Pungent and porous I become

as rain pools upon my sodden back bent.

And, soaked in effluent earth,

the rays of sun force cracks to appear in my skin

 

and dies,

 

and the weight of all goodness breaks

my back and bones, splintered

here and there, forsaking their unity

for roots and reach after raw and down and damp.

Silence overtakes silence overtaking me and I gasp out

a final breath, and dark removes

all light and nothingness replaces that which was.

 

it remains a single grain;

 

Is this the end? Has shadow, then, become

the defining characteristic of all things?

Am I forsaken, to be forgot and left rotting

in felch and fetid stench of this horrid, hollow hell?

 

but if it dies,

 

Heat, the warm and simple liquid light,

intrudes upon nihilo, introducing breath and branch

and with re-membered memory kills the dead,

and life cries out to see the new day.

I am not what was but am again.

 

it bears much fruit.

 

But wait, partners here in soft and strange

are bidding, too, this light-ward grasp.

Where once I was, now we are more;

where more was no more than less of one.

Excerpt: At the Crossing of Justice and Mercy

I’m currently working on a follow-up book to A Train Called Forgiveness.  The second book is built on the premise that former cult leader Peter Smith faked his death and is still alive.  This excerpt is from the initial draft of the first chapter of the book.

* * *

It was early summer, 2001.  I had just accepted a job in Southeast Kansas.  My wife, Xena, and I were visiting family near Seattle before making the cross-country move.  She’s always been curious about my childhood cult experience, so I drove her to Bonneveldt.  I took her to the old property that used to be Paradise Farms.  I took her downtown and showed her some of the stores that were owned and operated by Peter Smith’s followers.  Most had changed names.  Smith Publishing on Third, and The Silver Frame, a small art gallery on Main Street, had not.

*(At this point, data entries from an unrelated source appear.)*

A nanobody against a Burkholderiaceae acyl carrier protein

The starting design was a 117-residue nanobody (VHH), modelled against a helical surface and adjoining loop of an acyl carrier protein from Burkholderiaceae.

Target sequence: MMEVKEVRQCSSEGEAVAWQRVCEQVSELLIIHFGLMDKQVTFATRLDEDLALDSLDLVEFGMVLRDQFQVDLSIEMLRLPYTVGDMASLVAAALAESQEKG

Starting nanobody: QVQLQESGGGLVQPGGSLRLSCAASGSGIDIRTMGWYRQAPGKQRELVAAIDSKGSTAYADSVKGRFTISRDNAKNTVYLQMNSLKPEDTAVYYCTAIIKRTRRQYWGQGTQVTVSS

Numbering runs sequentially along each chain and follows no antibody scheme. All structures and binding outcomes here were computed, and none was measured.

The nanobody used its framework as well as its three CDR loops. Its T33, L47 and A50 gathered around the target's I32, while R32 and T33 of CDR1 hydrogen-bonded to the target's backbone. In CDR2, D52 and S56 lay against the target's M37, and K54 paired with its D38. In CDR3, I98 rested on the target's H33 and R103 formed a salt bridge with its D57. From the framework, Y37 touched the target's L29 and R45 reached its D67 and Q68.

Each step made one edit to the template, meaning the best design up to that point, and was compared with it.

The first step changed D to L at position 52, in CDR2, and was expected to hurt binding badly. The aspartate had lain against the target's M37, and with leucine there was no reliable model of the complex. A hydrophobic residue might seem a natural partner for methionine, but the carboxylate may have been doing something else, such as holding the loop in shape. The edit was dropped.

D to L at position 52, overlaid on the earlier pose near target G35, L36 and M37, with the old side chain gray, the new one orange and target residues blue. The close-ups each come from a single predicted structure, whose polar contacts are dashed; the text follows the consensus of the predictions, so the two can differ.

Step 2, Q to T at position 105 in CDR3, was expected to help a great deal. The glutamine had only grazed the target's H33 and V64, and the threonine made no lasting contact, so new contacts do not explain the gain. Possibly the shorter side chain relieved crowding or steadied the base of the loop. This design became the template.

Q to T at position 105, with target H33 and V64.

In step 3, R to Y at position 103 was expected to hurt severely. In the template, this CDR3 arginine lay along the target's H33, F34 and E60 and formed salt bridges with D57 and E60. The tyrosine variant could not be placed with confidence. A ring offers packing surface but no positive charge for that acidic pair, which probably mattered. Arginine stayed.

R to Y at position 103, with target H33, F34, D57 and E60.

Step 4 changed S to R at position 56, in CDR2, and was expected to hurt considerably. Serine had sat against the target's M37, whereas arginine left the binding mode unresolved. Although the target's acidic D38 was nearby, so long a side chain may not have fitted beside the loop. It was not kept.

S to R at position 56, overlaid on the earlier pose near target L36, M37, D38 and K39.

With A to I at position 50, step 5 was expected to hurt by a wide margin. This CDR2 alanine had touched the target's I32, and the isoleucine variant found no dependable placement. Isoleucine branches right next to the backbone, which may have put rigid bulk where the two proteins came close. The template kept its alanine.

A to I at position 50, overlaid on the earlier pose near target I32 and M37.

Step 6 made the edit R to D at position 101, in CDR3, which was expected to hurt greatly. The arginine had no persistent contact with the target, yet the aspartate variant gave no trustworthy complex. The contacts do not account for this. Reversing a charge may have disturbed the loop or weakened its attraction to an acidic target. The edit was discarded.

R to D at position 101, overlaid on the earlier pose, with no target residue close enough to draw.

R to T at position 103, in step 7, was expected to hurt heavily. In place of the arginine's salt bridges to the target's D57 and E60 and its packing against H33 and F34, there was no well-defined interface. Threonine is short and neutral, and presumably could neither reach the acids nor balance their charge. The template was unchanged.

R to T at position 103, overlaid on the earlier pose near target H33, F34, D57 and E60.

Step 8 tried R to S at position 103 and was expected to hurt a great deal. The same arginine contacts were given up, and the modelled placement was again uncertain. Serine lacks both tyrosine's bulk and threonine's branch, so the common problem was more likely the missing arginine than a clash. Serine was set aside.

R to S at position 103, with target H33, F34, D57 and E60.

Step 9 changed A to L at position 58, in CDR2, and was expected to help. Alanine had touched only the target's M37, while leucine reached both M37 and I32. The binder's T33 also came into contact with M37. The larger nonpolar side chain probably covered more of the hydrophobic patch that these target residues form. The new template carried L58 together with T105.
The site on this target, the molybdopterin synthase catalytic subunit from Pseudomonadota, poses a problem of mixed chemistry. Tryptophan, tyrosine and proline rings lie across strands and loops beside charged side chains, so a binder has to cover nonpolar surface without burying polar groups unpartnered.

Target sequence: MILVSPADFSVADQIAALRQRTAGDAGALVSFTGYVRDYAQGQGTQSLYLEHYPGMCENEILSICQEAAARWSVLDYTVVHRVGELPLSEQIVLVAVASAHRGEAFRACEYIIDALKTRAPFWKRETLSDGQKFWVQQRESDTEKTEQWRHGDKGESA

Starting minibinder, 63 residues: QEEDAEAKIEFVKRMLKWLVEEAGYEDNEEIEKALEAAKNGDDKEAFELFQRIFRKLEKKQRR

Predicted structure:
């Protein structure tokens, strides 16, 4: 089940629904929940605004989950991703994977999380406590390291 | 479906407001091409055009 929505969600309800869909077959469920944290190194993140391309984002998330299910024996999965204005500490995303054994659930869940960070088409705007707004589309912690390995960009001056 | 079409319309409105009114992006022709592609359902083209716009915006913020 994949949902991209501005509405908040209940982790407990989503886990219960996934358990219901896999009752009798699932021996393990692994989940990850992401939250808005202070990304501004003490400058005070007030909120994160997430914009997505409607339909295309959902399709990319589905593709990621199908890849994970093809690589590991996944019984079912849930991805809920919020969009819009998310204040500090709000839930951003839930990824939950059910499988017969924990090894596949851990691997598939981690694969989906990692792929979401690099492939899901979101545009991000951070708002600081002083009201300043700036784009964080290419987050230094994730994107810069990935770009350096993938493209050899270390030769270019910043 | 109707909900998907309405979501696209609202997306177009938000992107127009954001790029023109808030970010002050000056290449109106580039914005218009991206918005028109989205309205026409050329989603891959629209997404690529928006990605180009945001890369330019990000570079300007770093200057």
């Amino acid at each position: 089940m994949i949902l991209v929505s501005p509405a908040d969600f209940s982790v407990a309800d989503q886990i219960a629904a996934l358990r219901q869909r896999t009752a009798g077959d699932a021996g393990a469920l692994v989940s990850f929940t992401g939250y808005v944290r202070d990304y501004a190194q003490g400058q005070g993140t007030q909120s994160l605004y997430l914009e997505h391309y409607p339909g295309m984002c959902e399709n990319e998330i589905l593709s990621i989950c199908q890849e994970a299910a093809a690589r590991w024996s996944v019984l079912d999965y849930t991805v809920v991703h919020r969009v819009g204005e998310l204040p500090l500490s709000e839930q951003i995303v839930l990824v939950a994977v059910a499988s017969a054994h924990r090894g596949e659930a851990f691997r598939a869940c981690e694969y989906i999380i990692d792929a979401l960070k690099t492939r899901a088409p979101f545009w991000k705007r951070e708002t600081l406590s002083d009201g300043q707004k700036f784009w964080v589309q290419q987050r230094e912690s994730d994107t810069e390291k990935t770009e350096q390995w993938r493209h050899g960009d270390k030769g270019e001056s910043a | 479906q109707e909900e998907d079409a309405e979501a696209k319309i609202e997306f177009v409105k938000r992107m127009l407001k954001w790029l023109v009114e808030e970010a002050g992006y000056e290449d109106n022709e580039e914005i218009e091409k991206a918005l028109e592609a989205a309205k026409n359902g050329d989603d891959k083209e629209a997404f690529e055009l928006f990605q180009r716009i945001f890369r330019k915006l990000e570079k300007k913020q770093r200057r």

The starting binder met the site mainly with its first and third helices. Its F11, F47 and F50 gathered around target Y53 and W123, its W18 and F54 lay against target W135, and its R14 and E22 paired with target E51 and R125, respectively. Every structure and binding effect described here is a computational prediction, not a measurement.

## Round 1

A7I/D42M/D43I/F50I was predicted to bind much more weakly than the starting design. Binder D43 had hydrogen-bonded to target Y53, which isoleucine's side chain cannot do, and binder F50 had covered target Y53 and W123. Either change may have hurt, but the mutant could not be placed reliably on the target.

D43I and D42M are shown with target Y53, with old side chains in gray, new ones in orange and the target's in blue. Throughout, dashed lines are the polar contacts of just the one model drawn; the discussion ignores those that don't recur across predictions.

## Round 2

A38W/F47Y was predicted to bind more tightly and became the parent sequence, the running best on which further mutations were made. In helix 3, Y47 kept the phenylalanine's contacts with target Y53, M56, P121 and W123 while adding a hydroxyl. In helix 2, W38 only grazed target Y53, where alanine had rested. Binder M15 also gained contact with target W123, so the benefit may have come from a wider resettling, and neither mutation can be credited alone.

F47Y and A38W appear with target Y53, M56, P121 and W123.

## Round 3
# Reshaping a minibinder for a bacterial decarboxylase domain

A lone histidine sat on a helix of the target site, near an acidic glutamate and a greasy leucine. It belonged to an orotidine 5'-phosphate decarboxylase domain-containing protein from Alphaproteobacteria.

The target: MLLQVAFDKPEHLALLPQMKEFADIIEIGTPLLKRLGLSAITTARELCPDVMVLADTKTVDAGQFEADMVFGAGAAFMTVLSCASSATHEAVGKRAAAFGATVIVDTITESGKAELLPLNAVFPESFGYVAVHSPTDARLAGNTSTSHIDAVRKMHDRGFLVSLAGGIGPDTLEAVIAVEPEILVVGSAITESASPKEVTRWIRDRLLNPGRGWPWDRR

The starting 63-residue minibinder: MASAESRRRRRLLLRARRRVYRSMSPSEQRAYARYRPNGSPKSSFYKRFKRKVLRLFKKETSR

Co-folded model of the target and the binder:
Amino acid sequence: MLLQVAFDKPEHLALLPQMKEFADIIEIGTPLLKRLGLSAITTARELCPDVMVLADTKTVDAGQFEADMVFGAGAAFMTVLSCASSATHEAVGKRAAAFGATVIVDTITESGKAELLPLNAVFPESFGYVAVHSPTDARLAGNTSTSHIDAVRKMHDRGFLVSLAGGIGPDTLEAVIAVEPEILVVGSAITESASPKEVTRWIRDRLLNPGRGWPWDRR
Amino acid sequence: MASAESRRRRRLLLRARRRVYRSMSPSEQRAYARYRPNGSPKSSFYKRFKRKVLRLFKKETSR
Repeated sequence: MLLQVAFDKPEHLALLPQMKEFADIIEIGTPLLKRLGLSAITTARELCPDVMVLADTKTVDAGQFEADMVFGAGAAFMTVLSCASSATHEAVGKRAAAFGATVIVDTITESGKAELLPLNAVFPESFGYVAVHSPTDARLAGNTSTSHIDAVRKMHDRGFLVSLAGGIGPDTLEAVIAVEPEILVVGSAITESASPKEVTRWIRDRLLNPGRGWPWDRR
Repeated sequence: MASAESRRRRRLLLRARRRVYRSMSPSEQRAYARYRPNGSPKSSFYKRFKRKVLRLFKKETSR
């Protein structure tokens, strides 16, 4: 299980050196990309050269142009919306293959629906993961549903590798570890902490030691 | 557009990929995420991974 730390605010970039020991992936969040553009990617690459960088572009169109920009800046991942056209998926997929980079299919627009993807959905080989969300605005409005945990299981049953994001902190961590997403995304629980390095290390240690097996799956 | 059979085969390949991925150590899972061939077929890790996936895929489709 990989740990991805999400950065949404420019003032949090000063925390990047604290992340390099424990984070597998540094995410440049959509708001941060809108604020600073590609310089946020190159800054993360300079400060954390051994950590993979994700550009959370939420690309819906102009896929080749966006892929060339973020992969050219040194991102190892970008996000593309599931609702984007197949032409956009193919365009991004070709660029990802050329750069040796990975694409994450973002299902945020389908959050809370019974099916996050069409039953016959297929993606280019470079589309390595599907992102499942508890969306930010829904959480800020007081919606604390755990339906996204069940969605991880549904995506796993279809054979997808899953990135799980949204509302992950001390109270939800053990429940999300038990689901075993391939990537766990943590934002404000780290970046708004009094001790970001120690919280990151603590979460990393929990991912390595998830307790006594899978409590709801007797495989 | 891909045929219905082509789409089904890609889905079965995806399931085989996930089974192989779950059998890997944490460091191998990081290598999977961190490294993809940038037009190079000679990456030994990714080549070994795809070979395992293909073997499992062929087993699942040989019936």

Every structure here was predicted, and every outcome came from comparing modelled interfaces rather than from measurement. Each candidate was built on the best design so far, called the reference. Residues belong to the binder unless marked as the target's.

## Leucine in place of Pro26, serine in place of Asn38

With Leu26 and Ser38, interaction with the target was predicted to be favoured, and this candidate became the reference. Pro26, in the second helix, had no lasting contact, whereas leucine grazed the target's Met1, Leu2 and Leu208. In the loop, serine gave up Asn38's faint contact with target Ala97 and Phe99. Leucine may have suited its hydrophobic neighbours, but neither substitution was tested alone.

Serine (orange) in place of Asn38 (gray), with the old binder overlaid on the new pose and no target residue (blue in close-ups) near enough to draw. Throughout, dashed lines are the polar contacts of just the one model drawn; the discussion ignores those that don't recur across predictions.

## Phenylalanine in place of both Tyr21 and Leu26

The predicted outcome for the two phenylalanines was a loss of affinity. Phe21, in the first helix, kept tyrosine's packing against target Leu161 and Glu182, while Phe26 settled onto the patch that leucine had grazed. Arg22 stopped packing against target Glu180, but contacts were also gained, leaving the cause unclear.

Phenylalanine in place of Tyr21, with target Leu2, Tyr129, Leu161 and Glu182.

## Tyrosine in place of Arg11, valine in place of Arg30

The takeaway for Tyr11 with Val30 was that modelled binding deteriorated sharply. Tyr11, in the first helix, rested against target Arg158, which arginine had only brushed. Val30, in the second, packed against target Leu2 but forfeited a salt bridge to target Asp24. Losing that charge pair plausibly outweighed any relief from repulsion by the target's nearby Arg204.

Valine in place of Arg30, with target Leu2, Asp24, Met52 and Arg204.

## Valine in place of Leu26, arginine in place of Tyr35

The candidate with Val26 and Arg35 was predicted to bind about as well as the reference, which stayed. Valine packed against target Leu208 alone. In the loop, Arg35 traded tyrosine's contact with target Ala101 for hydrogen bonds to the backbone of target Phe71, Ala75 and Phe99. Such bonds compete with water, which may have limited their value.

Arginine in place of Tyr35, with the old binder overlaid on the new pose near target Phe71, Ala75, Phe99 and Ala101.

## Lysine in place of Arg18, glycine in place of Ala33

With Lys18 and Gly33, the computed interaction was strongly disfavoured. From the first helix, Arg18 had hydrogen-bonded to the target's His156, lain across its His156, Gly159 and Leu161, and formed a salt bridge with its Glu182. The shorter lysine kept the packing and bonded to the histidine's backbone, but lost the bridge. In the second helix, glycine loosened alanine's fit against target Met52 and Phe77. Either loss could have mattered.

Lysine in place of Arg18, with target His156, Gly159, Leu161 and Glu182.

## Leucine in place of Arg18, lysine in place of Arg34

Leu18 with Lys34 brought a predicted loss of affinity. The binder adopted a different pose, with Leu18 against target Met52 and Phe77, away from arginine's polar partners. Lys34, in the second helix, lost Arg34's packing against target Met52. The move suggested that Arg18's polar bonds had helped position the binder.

I wondered if Peter Smith’s people still ran The Silver Frame?  ”I doubt they still run this place,” I said.  ”Let’s check it out.”  We slowly stepped inside.  A string of bells hung loosely inside the door.  They jangled as the door swung open and then closed behind us with a small thud.  The shop was filled with beautiful artwork, original paintings from well-known Northwest and Southwest artists.  There was a wide collection of custom-made frames in many sizes and colors.  The shop was colorful, yet the lighting wasn’t right.  ”A gallery should be well lit,” I said.  The Silver Frame was dim, teetering on the edge of darkness.  The darkness was more than a lack of light.  It was an aura, a deep feeling.  It seemed as if someone had lowered a black veil over my mind.  Darkness seeped through the air like a thick, black liquid from every painting, every crack, every corner, exposing the beauty of The Silver Frame for what it really was.  The Silver Frame was a facade.  It was the skin of something much deeper, something unsettling.  In all its colorful grandeur and external beauty, something was amiss.